[[ Records open ]]

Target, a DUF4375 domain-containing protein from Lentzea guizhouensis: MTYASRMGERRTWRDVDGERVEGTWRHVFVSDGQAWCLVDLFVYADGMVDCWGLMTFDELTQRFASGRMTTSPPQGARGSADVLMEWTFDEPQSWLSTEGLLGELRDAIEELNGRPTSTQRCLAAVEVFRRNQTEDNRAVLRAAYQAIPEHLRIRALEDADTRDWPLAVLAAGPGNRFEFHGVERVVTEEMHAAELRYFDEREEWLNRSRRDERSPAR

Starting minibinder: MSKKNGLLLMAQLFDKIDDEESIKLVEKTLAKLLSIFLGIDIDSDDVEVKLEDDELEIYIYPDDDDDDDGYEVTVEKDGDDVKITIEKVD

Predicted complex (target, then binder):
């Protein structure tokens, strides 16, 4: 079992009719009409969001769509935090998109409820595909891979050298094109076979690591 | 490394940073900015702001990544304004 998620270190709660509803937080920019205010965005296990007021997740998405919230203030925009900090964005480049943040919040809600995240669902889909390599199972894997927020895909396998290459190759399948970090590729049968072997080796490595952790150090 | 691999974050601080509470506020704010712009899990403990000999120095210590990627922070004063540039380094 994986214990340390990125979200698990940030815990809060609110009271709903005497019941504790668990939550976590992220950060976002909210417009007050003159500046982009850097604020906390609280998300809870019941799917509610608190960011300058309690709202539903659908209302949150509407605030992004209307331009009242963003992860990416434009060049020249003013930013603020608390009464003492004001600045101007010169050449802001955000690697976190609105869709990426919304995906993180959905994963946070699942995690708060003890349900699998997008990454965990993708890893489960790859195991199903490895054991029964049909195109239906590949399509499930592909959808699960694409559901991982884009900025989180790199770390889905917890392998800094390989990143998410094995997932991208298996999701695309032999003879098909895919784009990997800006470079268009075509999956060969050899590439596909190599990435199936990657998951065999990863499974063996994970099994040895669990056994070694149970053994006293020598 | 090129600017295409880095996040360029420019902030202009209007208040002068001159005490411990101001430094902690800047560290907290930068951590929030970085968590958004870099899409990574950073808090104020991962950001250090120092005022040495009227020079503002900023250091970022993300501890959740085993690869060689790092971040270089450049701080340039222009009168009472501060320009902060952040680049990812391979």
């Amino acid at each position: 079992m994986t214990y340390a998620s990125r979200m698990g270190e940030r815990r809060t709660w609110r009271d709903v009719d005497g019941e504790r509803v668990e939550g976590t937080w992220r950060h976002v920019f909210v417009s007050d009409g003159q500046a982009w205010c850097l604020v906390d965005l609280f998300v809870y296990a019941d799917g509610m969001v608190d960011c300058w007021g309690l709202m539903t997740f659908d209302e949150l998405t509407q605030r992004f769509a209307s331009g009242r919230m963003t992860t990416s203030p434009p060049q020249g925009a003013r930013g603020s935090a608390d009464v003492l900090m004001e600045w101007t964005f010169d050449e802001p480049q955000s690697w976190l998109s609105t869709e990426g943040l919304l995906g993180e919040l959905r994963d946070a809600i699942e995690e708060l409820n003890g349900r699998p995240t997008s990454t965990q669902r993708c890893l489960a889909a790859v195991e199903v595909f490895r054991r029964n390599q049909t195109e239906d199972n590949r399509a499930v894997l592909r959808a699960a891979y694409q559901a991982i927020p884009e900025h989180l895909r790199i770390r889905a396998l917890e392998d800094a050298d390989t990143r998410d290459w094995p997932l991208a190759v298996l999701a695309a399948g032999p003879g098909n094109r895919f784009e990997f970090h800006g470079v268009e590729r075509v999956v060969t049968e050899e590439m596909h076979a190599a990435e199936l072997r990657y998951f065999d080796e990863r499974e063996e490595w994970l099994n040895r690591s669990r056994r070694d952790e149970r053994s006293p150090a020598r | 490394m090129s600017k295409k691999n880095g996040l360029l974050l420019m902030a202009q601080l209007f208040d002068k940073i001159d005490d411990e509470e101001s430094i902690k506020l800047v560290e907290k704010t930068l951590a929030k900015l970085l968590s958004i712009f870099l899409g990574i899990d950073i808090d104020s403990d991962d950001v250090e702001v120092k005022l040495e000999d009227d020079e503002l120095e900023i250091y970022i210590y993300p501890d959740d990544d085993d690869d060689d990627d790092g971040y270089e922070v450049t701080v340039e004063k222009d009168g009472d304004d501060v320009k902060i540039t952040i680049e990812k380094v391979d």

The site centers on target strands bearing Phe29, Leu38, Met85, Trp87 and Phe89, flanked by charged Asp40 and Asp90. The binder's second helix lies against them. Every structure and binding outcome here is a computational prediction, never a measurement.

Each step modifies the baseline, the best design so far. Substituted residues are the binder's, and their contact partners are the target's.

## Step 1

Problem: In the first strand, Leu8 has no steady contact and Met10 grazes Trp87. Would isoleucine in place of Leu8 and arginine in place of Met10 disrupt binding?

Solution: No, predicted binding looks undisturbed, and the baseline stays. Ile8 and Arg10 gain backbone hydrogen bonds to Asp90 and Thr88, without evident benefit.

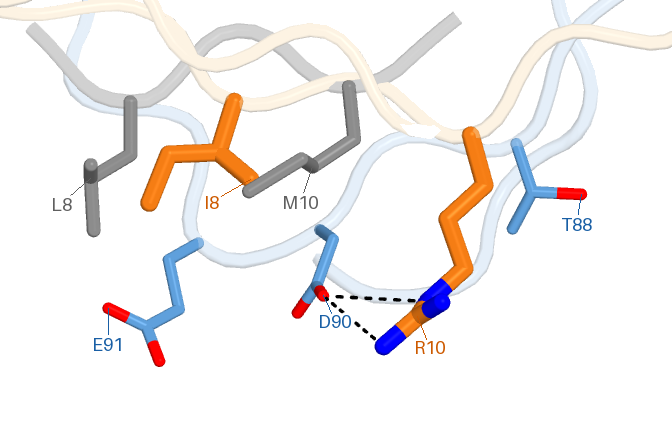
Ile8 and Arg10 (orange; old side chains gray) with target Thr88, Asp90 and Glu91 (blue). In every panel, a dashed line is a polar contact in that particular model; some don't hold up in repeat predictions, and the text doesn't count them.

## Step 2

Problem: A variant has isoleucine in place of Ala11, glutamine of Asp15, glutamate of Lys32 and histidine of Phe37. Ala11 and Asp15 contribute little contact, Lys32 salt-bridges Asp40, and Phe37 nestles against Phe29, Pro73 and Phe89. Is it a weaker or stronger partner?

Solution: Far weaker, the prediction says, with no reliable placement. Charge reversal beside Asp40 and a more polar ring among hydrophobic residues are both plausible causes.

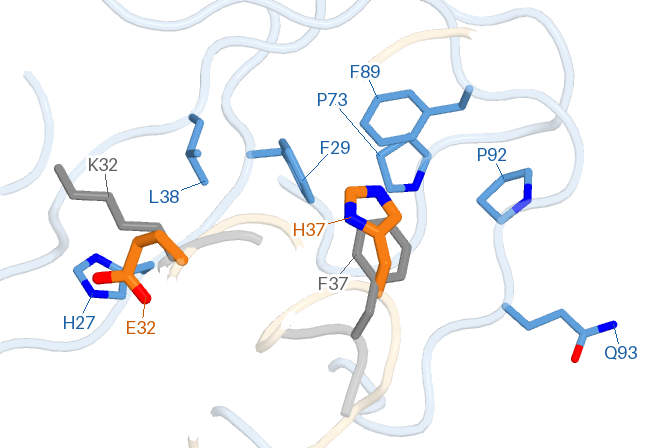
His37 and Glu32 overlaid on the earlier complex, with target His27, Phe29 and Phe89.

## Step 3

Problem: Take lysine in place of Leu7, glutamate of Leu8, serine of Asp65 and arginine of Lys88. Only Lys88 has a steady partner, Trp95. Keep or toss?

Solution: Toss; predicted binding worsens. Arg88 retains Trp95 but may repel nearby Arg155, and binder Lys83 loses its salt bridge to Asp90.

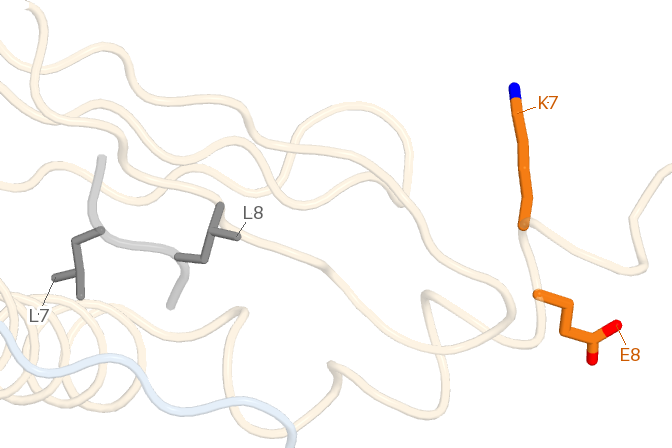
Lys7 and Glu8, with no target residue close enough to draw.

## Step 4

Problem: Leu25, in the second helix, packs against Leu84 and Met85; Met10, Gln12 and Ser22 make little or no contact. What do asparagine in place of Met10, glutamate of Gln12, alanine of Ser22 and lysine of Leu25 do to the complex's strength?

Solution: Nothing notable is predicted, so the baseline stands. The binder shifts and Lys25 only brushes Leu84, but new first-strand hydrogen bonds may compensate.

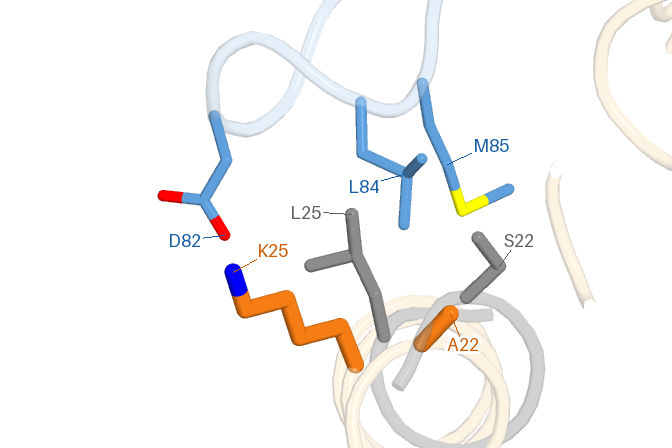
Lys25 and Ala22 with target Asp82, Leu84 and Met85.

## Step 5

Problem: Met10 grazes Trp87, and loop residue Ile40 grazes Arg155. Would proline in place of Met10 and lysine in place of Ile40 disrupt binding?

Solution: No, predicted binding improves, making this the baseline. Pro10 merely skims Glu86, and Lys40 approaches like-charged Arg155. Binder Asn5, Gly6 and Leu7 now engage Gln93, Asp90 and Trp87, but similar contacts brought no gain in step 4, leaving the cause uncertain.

[[ Records closed ]]

## Problem details
Please retype the records above exactly, leaving every image out.

## Solution for this exercise
Target, a DUF4375 domain-containing protein from Lentzea guizhouensis: MTYASRMGERRTWRDVDGERVEGTWRHVFVSDGQAWCLVDLFVYADGMVDCWGLMTFDELTQRFASGRMTTSPPQGARGSADVLMEWTFDEPQSWLSTEGLLGELRDAIEELNGRPTSTQRCLAAVEVFRRNQTEDNRAVLRAAYQAIPEHLRIRALEDADTRDWPLAVLAAGPGNRFEFHGVERVVTEEMHAAELRYFDEREEWLNRSRRDERSPAR

Starting minibinder: MSKKNGLLLMAQLFDKIDDEESIKLVEKTLAKLLSIFLGIDIDSDDVEVKLEDDELEIYIYPDDDDDDDGYEVTVEKDGDDVKITIEKVD

Predicted complex (target, then binder):
């Protein structure tokens, strides 16, 4: 079992009719009409969001769509935090998109409820595909891979050298094109076979690591 | 490394940073900015702001990544304004 998620270190709660509803937080920019205010965005296990007021997740998405919230203030925009900090964005480049943040919040809600995240669902889909390599199972894997927020895909396998290459190759399948970090590729049968072997080796490595952790150090 | 691999974050601080509470506020704010712009899990403990000999120095210590990627922070004063540039380094 994986214990340390990125979200698990940030815990809060609110009271709903005497019941504790668990939550976590992220950060976002909210417009007050003159500046982009850097604020906390609280998300809870019941799917509610608190960011300058309690709202539903659908209302949150509407605030992004209307331009009242963003992860990416434009060049020249003013930013603020608390009464003492004001600045101007010169050449802001955000690697976190609105869709990426919304995906993180959905994963946070699942995690708060003890349900699998997008990454965990993708890893489960790859195991199903490895054991029964049909195109239906590949399509499930592909959808699960694409559901991982884009900025989180790199770390889905917890392998800094390989990143998410094995997932991208298996999701695309032999003879098909895919784009990997800006470079268009075509999956060969050899590439596909190599990435199936990657998951065999990863499974063996994970099994040895669990056994070694149970053994006293020598 | 090129600017295409880095996040360029420019902030202009209007208040002068001159005490411990101001430094902690800047560290907290930068951590929030970085968590958004870099899409990574950073808090104020991962950001250090120092005022040495009227020079503002900023250091970022993300501890959740085993690869060689790092971040270089450049701080340039222009009168009472501060320009902060952040680049990812391979």
């Amino acid at each position: 079992m994986t214990y340390a998620s990125r979200m698990g270190e940030r815990r809060t709660w609110r009271d709903v009719d005497g019941e504790r509803v668990e939550g976590t937080w992220r950060h976002v920019f909210v417009s007050d009409g003159q500046a982009w205010c850097l604020v906390d965005l609280f998300v809870y296990a019941d799917g509610m969001v608190d960011c300058w007021g309690l709202m539903t997740f659908d209302e949150l998405t509407q605030r992004f769509a209307s331009g009242r919230m963003t992860t990416s203030p434009p060049q020249g925009a003013r930013g603020s935090a608390d009464v003492l900090m004001e600045w101007t964005f010169d050449e802001p480049q955000s690697w976190l998109s609105t869709e990426g943040l919304l995906g993180e919040l959905r994963d946070a809600i699942e995690e708060l409820n003890g349900r699998p995240t997008s990454t965990q669902r993708c890893l489960a889909a790859v195991e199903v595909f490895r054991r029964n390599q049909t195109e239906d199972n590949r399509a499930v894997l592909r959808a699960a891979y694409q559901a991982i927020p884009e900025h989180l895909r790199i770390r889905a396998l917890e392998d800094a050298d390989t990143r998410d290459w094995p997932l991208a190759v298996l999701a695309a399948g032999p003879g098909n094109r895919f784009e990997f970090h800006g470079v268009e590729r075509v999956v060969t049968e050899e590439m596909h076979a190599a990435e199936l072997r990657y998951f065999d080796e990863r499974e063996e490595w994970l099994n040895r690591s669990r056994r070694d952790e149970r053994s006293p150090a020598r | 490394m090129s600017k295409k691999n880095g996040l360029l974050l420019m902030a202009q601080l209007f208040d002068k940073i001159d005490d411990e509470e101001s430094i902690k506020l800047v560290e907290k704010t930068l951590a929030k900015l970085l968590s958004i712009f870099l899409g990574i899990d950073i808090d104020s403990d991962d950001v250090e702001v120092k005022l040495e000999d009227d020079e503002l120095e900023i250091y970022i210590y993300p501890d959740d990544d085993d690869d060689d990627d790092g971040y270089e922070v450049t701080v340039e004063k222009d009168g009472d304004d501060v320009k902060i540039t952040i680049e990812k380094v391979d």

The site centers on target strands bearing Phe29, Leu38, Met85, Trp87 and Phe89, flanked by charged Asp40 and Asp90. The binder's second helix lies against them. Every structure and binding outcome here is a computational prediction, never a measurement.

Each step modifies the baseline, the best design so far. Substituted residues are the binder's, and their contact partners are the target's.

## Step 1

Problem: In the first strand, Leu8 has no steady contact and Met10 grazes Trp87. Would isoleucine in place of Leu8 and arginine in place of Met10 disrupt binding?

Solution: No, predicted binding looks undisturbed, and the baseline stays. Ile8 and Arg10 gain backbone hydrogen bonds to Asp90 and Thr88, without evident benefit.

Ile8 and Arg10 (orange; old side chains gray) with target Thr88, Asp90 and Glu91 (blue). In every panel, a dashed line is a polar contact in that particular model; some don't hold up in repeat predictions, and the text doesn't count them.

## Step 2

Problem: A variant has isoleucine in place of Ala11, glutamine of Asp15, glutamate of Lys32 and histidine of Phe37. Ala11 and Asp15 contribute little contact, Lys32 salt-bridges Asp40, and Phe37 nestles against Phe29, Pro73 and Phe89. Is it a weaker or stronger partner?

Solution: Far weaker, the prediction says, with no reliable placement. Charge reversal beside Asp40 and a more polar ring among hydrophobic residues are both plausible causes.

His37 and Glu32 overlaid on the earlier complex, with target His27, Phe29 and Phe89.

## Step 3

Problem: Take lysine in place of Leu7, glutamate of Leu8, serine of Asp65 and arginine of Lys88. Only Lys88 has a steady partner, Trp95. Keep or toss?

Solution: Toss; predicted binding worsens. Arg88 retains Trp95 but may repel nearby Arg155, and binder Lys83 loses its salt bridge to Asp90.

Lys7 and Glu8, with no target residue close enough to draw.

## Step 4

Problem: Leu25, in the second helix, packs against Leu84 and Met85; Met10, Gln12 and Ser22 make little or no contact. What do asparagine in place of Met10, glutamate of Gln12, alanine of Ser22 and lysine of Leu25 do to the complex's strength?

Solution: Nothing notable is predicted, so the baseline stands. The binder shifts and Lys25 only brushes Leu84, but new first-strand hydrogen bonds may compensate.

Lys25 and Ala22 with target Asp82, Leu84 and Met85.

## Step 5

Problem: Met10 grazes Trp87, and loop residue Ile40 grazes Arg155. Would proline in place of Met10 and lysine in place of Ile40 disrupt binding?

Solution: No, predicted binding improves, making this the baseline. Pro10 merely skims Glu86, and Lys40 approaches like-charged Arg155. Binder Asn5, Gly6 and Leu7 now engage Gln93, Asp90 and Trp87, but similar contacts brought no gain in step 4, leaving the cause uncertain.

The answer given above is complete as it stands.